GRINGOS FORA! - Os surfistas estrangeiros não conseguiram impedir uma decisão verde-amarela em Santa Catarina. Os últimos caíram nas semifinais. O havaiano Dusty Payne contundiu-se no final da primeira bateria do dia, contra Miguel Pupo nas quartas-de-final, sendo batido por Gabriel Medina na semi. Depois, Neco Padaratz voltou a usar toda a sua experiência e conhecimento do mar da Praia Mole para despachar outro jovem talento da nova geração, o aussie Matt Wilkinson. Já os americanos Patrick Gudauskas e Austin Ware perderam nas quartas-de-final que abriram o último dia.
“Foi bom porque ganhei mais 1.875 pontos, mas estou desapontado por esta ser a terceira vez que perco nas semifinais esse ano. Eu queria muito ir pra final. Ainda peguei uma onda no fim, mas os juízes não me deram a nota que eu precisava”, lamentou Matt Wilkinson. Já Dusty Payne comentou sobre a contusão na abertura das quartas-de-final. “Não sei exatamente o que aconteceu, mas machuquei forte minhas costas num aéreo e não estava nem conseguindo andar direito. Tudo bem. Foi um bom resultado e vou tentar me recuperar bem para o próximo evento”.

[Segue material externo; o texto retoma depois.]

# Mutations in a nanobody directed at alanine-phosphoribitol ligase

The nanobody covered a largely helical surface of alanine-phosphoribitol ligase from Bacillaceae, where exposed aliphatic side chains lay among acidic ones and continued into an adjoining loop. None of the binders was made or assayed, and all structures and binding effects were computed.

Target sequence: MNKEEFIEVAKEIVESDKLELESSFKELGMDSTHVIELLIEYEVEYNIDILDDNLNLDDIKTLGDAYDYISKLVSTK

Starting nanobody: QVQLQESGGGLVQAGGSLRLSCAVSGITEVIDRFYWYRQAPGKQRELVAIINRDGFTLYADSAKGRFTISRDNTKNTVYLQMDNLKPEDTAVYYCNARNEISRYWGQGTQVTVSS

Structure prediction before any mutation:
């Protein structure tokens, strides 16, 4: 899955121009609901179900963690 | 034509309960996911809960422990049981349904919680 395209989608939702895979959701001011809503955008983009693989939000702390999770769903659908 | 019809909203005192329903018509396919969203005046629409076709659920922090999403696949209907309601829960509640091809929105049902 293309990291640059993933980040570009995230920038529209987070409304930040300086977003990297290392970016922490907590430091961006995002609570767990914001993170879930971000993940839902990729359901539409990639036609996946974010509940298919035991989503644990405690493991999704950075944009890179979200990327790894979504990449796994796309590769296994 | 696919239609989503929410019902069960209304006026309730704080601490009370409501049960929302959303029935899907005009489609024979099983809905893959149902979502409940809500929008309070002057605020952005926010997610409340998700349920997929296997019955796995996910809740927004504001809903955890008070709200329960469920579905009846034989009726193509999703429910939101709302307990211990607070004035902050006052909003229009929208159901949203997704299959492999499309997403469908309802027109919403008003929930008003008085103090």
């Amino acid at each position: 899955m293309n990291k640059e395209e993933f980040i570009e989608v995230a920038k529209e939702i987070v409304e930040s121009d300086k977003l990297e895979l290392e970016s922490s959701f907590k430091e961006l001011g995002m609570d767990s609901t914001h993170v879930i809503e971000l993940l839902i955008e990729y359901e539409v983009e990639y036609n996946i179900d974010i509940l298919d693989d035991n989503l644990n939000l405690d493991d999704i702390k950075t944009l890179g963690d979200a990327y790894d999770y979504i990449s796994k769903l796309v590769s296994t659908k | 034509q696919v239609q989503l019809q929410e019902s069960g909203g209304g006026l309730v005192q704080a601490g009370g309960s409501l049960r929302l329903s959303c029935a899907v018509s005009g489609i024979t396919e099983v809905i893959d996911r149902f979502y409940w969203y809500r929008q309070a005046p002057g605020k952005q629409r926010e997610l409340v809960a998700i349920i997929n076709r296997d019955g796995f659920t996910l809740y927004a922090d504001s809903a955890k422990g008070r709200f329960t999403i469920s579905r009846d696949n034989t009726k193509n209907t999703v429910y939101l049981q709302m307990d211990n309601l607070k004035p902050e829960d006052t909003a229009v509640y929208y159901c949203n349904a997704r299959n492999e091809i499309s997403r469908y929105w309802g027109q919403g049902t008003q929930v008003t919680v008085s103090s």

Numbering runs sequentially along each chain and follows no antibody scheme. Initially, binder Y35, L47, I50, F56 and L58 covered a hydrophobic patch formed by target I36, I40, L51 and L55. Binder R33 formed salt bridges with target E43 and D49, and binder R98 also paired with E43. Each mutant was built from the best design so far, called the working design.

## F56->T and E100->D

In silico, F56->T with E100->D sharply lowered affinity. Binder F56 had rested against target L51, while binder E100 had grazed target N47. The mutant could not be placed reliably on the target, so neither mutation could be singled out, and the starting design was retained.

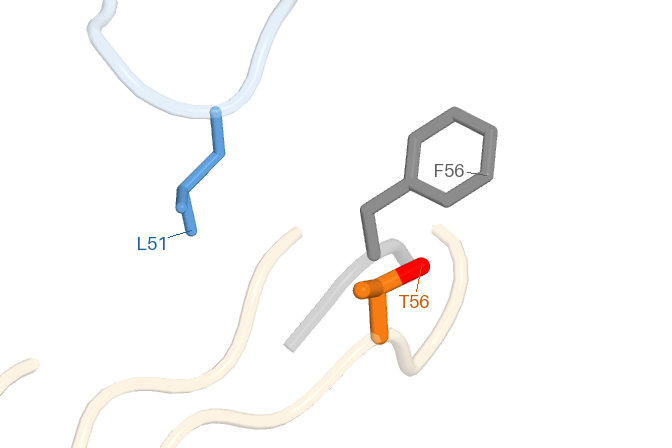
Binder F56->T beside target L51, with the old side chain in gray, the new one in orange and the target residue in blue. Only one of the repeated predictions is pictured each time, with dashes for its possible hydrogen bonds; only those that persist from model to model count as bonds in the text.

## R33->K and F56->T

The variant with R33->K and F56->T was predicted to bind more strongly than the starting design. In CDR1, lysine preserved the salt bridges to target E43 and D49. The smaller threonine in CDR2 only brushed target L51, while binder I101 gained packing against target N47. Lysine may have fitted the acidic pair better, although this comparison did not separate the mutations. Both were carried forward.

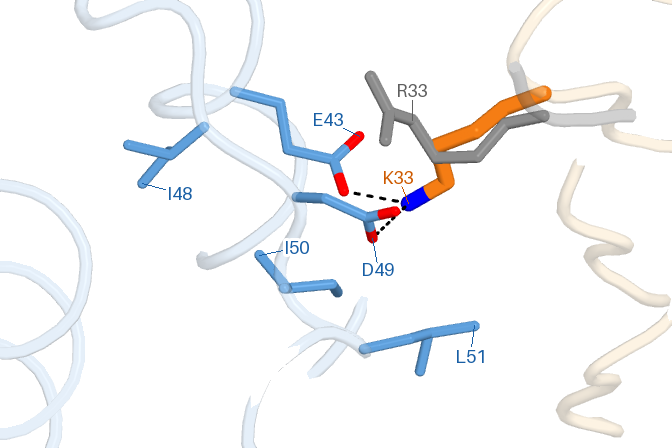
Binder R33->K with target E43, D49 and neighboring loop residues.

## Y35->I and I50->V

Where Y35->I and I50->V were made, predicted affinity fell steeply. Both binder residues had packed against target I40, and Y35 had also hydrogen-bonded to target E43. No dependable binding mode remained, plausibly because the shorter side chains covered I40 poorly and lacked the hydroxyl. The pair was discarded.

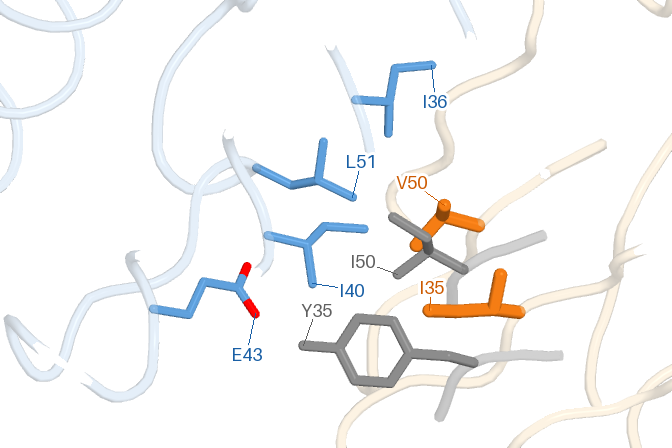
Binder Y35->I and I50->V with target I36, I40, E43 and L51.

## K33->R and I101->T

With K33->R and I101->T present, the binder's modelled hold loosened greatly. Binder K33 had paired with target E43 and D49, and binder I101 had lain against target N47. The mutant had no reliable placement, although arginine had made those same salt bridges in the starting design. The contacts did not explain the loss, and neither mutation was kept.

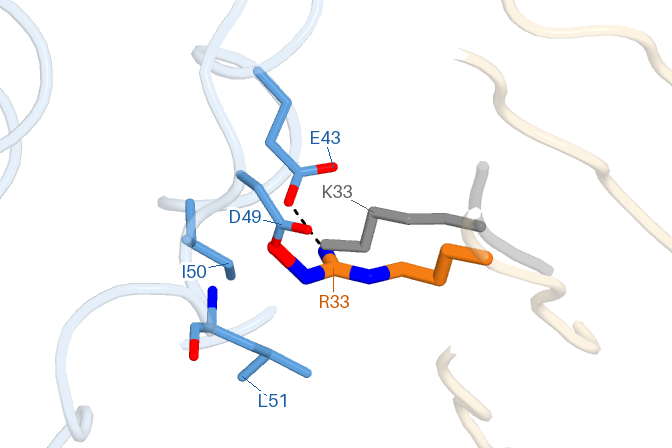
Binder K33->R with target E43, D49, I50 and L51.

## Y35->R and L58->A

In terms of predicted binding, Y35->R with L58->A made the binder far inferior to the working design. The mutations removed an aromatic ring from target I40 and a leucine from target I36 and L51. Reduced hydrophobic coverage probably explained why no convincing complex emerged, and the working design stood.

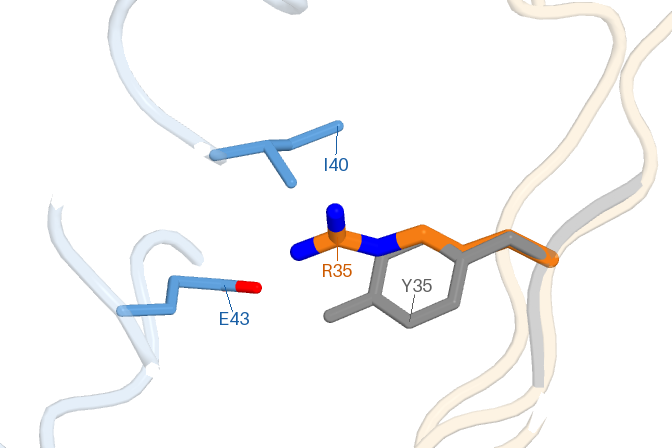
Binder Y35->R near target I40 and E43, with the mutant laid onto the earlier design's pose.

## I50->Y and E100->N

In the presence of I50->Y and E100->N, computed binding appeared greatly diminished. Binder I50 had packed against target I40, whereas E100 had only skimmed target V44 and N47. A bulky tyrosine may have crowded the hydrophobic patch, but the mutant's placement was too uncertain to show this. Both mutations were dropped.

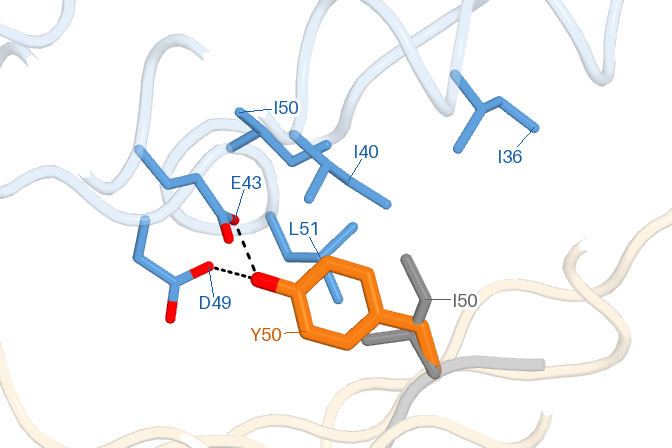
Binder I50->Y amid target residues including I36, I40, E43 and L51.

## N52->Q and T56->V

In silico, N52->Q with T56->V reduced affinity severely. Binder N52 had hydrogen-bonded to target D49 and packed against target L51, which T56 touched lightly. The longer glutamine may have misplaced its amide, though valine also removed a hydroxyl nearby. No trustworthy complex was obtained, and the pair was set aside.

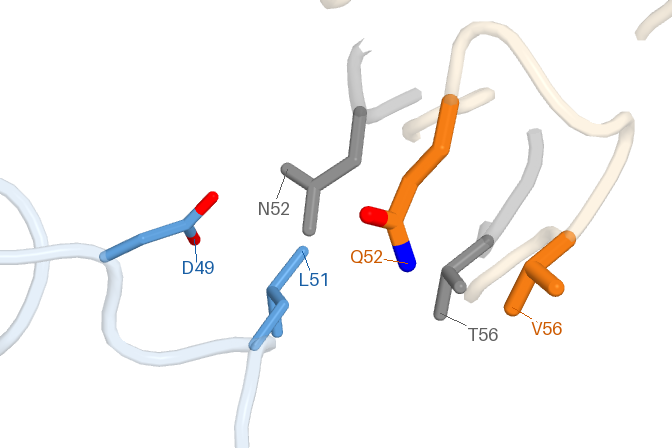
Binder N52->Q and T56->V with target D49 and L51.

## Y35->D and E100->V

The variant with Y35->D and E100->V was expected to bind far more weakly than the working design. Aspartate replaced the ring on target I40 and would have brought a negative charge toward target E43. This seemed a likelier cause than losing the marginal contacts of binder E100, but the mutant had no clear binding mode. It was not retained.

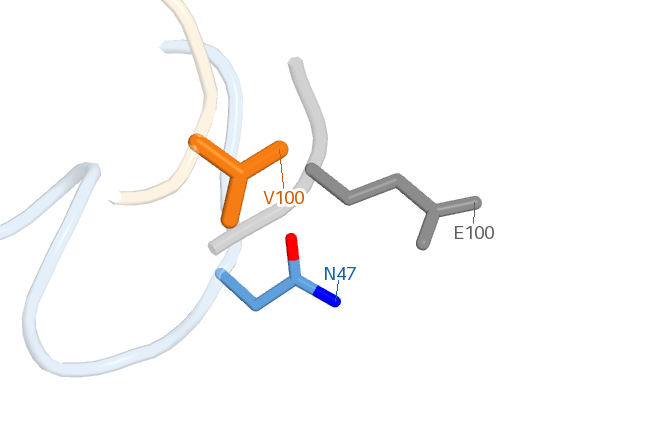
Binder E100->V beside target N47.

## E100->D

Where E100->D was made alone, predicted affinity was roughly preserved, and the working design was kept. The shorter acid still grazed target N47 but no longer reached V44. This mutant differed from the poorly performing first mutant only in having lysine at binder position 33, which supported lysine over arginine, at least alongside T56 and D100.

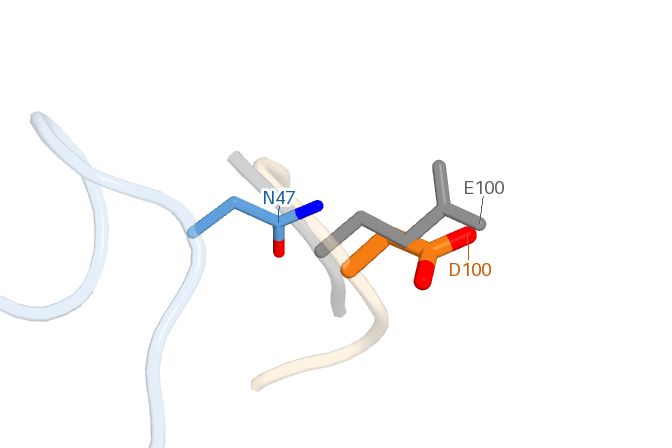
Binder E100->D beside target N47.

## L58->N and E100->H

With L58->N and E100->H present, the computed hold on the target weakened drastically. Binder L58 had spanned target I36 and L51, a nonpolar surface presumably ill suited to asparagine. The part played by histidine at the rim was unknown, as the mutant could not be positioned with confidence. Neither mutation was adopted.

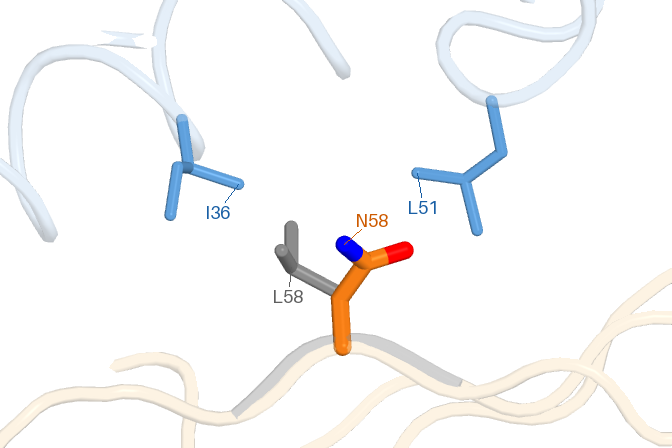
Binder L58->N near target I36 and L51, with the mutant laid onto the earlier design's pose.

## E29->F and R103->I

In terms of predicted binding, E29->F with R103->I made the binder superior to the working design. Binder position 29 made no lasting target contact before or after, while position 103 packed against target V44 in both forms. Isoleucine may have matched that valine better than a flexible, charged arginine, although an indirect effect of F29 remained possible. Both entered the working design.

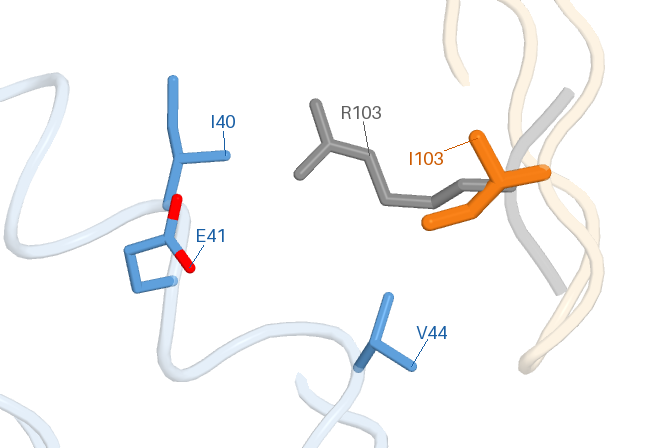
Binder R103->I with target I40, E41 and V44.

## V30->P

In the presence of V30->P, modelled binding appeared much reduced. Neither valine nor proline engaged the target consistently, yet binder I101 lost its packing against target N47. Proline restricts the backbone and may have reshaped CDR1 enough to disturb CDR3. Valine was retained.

MUDANÇAS NO G-15 – O Maresia Surf International provocou apenas duas mudanças de nomes entre os 15 surfistas que o WQS indica para completar os top-45 do ASP World Tour. O norte-americano Nathan Yeomans e o australiano Leigh Sedley tiraram as vagas do catarinense Marco Polo, que perdeu logo na estréia na Praia Mole, e o irlandês Glenn Hall, que não veio para o Brasil. As maiores alterações ocorreram dentro do G-15 do WQS. O potiguar Jadson André é o novo líder do ranking e o único brasileiro da lista. Já Matt Wilkinson parou na semifinal pela terceira vez esse ano, mas ganhou seis posições, subindo para o sexto lugar na classificação geral das dezenove etapas completadas em Floripa.
Apesar de não atingir seu objetivo que era chegar na final, o potiguar Jadson André ficou feliz com o quinto lugar que lhe garantiu a liderança no ranking do WQS 2009. “O Neco é um cara muito experiente. Ele competiu num lugar que ninguém imaginava, ali do lado direito, teve sorte também que as ondas vieram para ele para começar com dois high-scores (notas altas), mas mantive a tranquilidade. Eu sabia que poderia virar com uma combinação de um 7 com um 9, ou dois 8 e pouco. A nota 7 eu consegui e tentei buscar a outra nota. Arrisquei um aéreo grandão que poderia tirar isso, mas não completei e agora é bola pra frente. Estou na liderança do circuito agora, mas a galera ta toda colada. Vamos agora pra Saquarema tentar outro bom resultado lá para aumentar essa vantagem”, promete o potiguar-voador.